→ WHAT IS NEEDED:
Working line by line, output the entries below exactly as they appear.

++++ INPUT DATA ++++

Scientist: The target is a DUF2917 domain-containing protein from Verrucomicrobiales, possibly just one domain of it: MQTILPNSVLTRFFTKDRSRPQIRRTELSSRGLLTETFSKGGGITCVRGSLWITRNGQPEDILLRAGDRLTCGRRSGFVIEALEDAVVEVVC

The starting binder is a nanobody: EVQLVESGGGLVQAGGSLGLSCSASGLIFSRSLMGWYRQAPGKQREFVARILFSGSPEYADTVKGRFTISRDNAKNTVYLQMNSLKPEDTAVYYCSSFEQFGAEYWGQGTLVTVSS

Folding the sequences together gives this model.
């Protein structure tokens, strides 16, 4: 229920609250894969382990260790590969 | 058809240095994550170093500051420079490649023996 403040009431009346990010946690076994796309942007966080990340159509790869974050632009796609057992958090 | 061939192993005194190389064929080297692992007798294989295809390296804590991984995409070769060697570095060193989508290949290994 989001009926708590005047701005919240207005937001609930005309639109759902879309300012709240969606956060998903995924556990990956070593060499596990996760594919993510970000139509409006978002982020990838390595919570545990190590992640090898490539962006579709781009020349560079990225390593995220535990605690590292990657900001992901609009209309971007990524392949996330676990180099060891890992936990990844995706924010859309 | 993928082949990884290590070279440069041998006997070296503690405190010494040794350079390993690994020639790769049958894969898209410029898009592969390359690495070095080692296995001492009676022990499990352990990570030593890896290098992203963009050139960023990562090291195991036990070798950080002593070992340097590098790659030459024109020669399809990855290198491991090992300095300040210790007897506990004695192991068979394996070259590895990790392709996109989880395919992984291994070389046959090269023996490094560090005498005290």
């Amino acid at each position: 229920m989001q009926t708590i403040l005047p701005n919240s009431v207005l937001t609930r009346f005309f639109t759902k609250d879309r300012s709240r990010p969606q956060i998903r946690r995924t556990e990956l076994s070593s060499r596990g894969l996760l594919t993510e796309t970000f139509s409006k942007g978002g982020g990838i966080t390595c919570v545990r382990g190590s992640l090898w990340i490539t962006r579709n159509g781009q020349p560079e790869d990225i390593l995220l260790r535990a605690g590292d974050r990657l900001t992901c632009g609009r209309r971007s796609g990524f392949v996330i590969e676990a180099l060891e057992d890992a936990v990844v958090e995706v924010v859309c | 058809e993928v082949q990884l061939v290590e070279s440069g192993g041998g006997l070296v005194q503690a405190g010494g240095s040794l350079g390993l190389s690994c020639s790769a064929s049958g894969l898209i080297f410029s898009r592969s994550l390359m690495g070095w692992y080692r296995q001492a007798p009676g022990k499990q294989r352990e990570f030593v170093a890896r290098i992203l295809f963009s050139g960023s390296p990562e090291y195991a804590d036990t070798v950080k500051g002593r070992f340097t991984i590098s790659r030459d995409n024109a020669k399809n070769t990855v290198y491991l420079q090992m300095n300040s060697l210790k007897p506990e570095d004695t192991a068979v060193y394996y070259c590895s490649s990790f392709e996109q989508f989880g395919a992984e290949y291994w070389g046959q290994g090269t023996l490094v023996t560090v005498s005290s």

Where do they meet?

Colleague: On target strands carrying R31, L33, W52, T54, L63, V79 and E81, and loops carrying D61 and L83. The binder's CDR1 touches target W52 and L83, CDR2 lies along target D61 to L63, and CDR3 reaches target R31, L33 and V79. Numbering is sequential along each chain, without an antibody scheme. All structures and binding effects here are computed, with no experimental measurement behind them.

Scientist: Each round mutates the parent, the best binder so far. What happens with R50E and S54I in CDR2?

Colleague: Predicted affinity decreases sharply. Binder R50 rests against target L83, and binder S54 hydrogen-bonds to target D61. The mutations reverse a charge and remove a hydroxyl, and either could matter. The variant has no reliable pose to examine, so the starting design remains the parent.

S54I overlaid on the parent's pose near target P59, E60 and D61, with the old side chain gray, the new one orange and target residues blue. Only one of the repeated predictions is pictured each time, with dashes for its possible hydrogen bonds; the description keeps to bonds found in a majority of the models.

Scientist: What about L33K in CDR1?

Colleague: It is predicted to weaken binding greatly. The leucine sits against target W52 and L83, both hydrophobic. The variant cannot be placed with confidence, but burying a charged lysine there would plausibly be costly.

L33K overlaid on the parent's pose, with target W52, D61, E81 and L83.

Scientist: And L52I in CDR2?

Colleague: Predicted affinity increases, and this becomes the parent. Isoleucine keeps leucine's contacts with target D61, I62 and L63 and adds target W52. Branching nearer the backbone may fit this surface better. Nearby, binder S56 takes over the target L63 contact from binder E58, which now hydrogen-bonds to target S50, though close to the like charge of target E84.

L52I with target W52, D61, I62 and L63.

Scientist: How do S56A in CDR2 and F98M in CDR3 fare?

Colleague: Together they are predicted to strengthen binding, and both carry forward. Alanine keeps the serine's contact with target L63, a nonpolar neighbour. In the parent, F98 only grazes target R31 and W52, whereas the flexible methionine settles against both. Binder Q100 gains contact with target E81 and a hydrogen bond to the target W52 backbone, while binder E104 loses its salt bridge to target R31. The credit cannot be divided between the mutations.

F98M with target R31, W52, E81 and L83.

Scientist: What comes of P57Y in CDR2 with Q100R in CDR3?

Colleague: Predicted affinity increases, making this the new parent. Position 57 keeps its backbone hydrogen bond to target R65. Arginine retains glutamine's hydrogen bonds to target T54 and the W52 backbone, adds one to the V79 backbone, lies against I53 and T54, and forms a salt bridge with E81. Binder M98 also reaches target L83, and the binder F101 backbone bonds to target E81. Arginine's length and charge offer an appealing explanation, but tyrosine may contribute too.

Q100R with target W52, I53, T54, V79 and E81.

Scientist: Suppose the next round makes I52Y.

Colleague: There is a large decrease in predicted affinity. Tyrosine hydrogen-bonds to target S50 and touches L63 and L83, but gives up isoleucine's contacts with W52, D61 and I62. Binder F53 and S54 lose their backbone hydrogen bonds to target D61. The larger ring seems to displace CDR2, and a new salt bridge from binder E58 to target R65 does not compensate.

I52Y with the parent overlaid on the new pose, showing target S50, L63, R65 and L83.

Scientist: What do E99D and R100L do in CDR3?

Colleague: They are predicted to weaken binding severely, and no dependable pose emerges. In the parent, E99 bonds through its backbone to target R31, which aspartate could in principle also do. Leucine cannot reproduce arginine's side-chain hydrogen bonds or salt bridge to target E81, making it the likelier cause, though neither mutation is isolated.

++++

→ YOUR RESPONSE:
Scientist: The target is a DUF2917 domain-containing protein from Verrucomicrobiales, possibly just one domain of it: MQTILPNSVLTRFFTKDRSRPQIRRTELSSRGLLTETFSKGGGITCVRGSLWITRNGQPEDILLRAGDRLTCGRRSGFVIEALEDAVVEVVC

The starting binder is a nanobody: EVQLVESGGGLVQAGGSLGLSCSASGLIFSRSLMGWYRQAPGKQREFVARILFSGSPEYADTVKGRFTISRDNAKNTVYLQMNSLKPEDTAVYYCSSFEQFGAEYWGQGTLVTVSS

Folding the sequences together gives this model.
């Protein structure tokens, strides 16, 4: 229920609250894969382990260790590969 | 058809240095994550170093500051420079490649023996 403040009431009346990010946690076994796309942007966080990340159509790869974050632009796609057992958090 | 061939192993005194190389064929080297692992007798294989295809390296804590991984995409070769060697570095060193989508290949290994 989001009926708590005047701005919240207005937001609930005309639109759902879309300012709240969606956060998903995924556990990956070593060499596990996760594919993510970000139509409006978002982020990838390595919570545990190590992640090898490539962006579709781009020349560079990225390593995220535990605690590292990657900001992901609009209309971007990524392949996330676990180099060891890992936990990844995706924010859309 | 993928082949990884290590070279440069041998006997070296503690405190010494040794350079390993690994020639790769049958894969898209410029898009592969390359690495070095080692296995001492009676022990499990352990990570030593890896290098992203963009050139960023990562090291195991036990070798950080002593070992340097590098790659030459024109020669399809990855290198491991090992300095300040210790007897506990004695192991068979394996070259590895990790392709996109989880395919992984291994070389046959090269023996490094560090005498005290």
């Amino acid at each position: 229920m989001q009926t708590i403040l005047p701005n919240s009431v207005l937001t609930r009346f005309f639109t759902k609250d879309r300012s709240r990010p969606q956060i998903r946690r995924t556990e990956l076994s070593s060499r596990g894969l996760l594919t993510e796309t970000f139509s409006k942007g978002g982020g990838i966080t390595c919570v545990r382990g190590s992640l090898w990340i490539t962006r579709n159509g781009q020349p560079e790869d990225i390593l995220l260790r535990a605690g590292d974050r990657l900001t992901c632009g609009r209309r971007s796609g990524f392949v996330i590969e676990a180099l060891e057992d890992a936990v990844v958090e995706v924010v859309c | 058809e993928v082949q990884l061939v290590e070279s440069g192993g041998g006997l070296v005194q503690a405190g010494g240095s040794l350079g390993l190389s690994c020639s790769a064929s049958g894969l898209i080297f410029s898009r592969s994550l390359m690495g070095w692992y080692r296995q001492a007798p009676g022990k499990q294989r352990e990570f030593v170093a890896r290098i992203l295809f963009s050139g960023s390296p990562e090291y195991a804590d036990t070798v950080k500051g002593r070992f340097t991984i590098s790659r030459d995409n024109a020669k399809n070769t990855v290198y491991l420079q090992m300095n300040s060697l210790k007897p506990e570095d004695t192991a068979v060193y394996y070259c590895s490649s990790f392709e996109q989508f989880g395919a992984e290949y291994w070389g046959q290994g090269t023996l490094v023996t560090v005498s005290s």

Where do they meet?

Colleague: On target strands carrying R31, L33, W52, T54, L63, V79 and E81, and loops carrying D61 and L83. The binder's CDR1 touches target W52 and L83, CDR2 lies along target D61 to L63, and CDR3 reaches target R31, L33 and V79. Numbering is sequential along each chain, without an antibody scheme. All structures and binding effects here are computed, with no experimental measurement behind them.

Scientist: Each round mutates the parent, the best binder so far. What happens with R50E and S54I in CDR2?

Colleague: Predicted affinity decreases sharply. Binder R50 rests against target L83, and binder S54 hydrogen-bonds to target D61. The mutations reverse a charge and remove a hydroxyl, and either could matter. The variant has no reliable pose to examine, so the starting design remains the parent.

S54I overlaid on the parent's pose near target P59, E60 and D61, with the old side chain gray, the new one orange and target residues blue. Only one of the repeated predictions is pictured each time, with dashes for its possible hydrogen bonds; the description keeps to bonds found in a majority of the models.

Scientist: What about L33K in CDR1?

Colleague: It is predicted to weaken binding greatly. The leucine sits against target W52 and L83, both hydrophobic. The variant cannot be placed with confidence, but burying a charged lysine there would plausibly be costly.

L33K overlaid on the parent's pose, with target W52, D61, E81 and L83.

Scientist: And L52I in CDR2?

Colleague: Predicted affinity increases, and this becomes the parent. Isoleucine keeps leucine's contacts with target D61, I62 and L63 and adds target W52. Branching nearer the backbone may fit this surface better. Nearby, binder S56 takes over the target L63 contact from binder E58, which now hydrogen-bonds to target S50, though close to the like charge of target E84.

L52I with target W52, D61, I62 and L63.

Scientist: How do S56A in CDR2 and F98M in CDR3 fare?

Colleague: Together they are predicted to strengthen binding, and both carry forward. Alanine keeps the serine's contact with target L63, a nonpolar neighbour. In the parent, F98 only grazes target R31 and W52, whereas the flexible methionine settles against both. Binder Q100 gains contact with target E81 and a hydrogen bond to the target W52 backbone, while binder E104 loses its salt bridge to target R31. The credit cannot be divided between the mutations.

F98M with target R31, W52, E81 and L83.

Scientist: What comes of P57Y in CDR2 with Q100R in CDR3?

Colleague: Predicted affinity increases, making this the new parent. Position 57 keeps its backbone hydrogen bond to target R65. Arginine retains glutamine's hydrogen bonds to target T54 and the W52 backbone, adds one to the V79 backbone, lies against I53 and T54, and forms a salt bridge with E81. Binder M98 also reaches target L83, and the binder F101 backbone bonds to target E81. Arginine's length and charge offer an appealing explanation, but tyrosine may contribute too.

Q100R with target W52, I53, T54, V79 and E81.

Scientist: Suppose the next round makes I52Y.

Colleague: There is a large decrease in predicted affinity. Tyrosine hydrogen-bonds to target S50 and touches L63 and L83, but gives up isoleucine's contacts with W52, D61 and I62. Binder F53 and S54 lose their backbone hydrogen bonds to target D61. The larger ring seems to displace CDR2, and a new salt bridge from binder E58 to target R65 does not compensate.

I52Y with the parent overlaid on the new pose, showing target S50, L63, R65 and L83.

Scientist: What do E99D and R100L do in CDR3?

Colleague: They are predicted to weaken binding severely, and no dependable pose emerges. In the parent, E99 bonds through its backbone to target R31, which aspartate could in principle also do. Leucine cannot reproduce arginine's side-chain hydrogen bonds or salt bridge to target E81, making it the likelier cause, though neither mutation is isolated.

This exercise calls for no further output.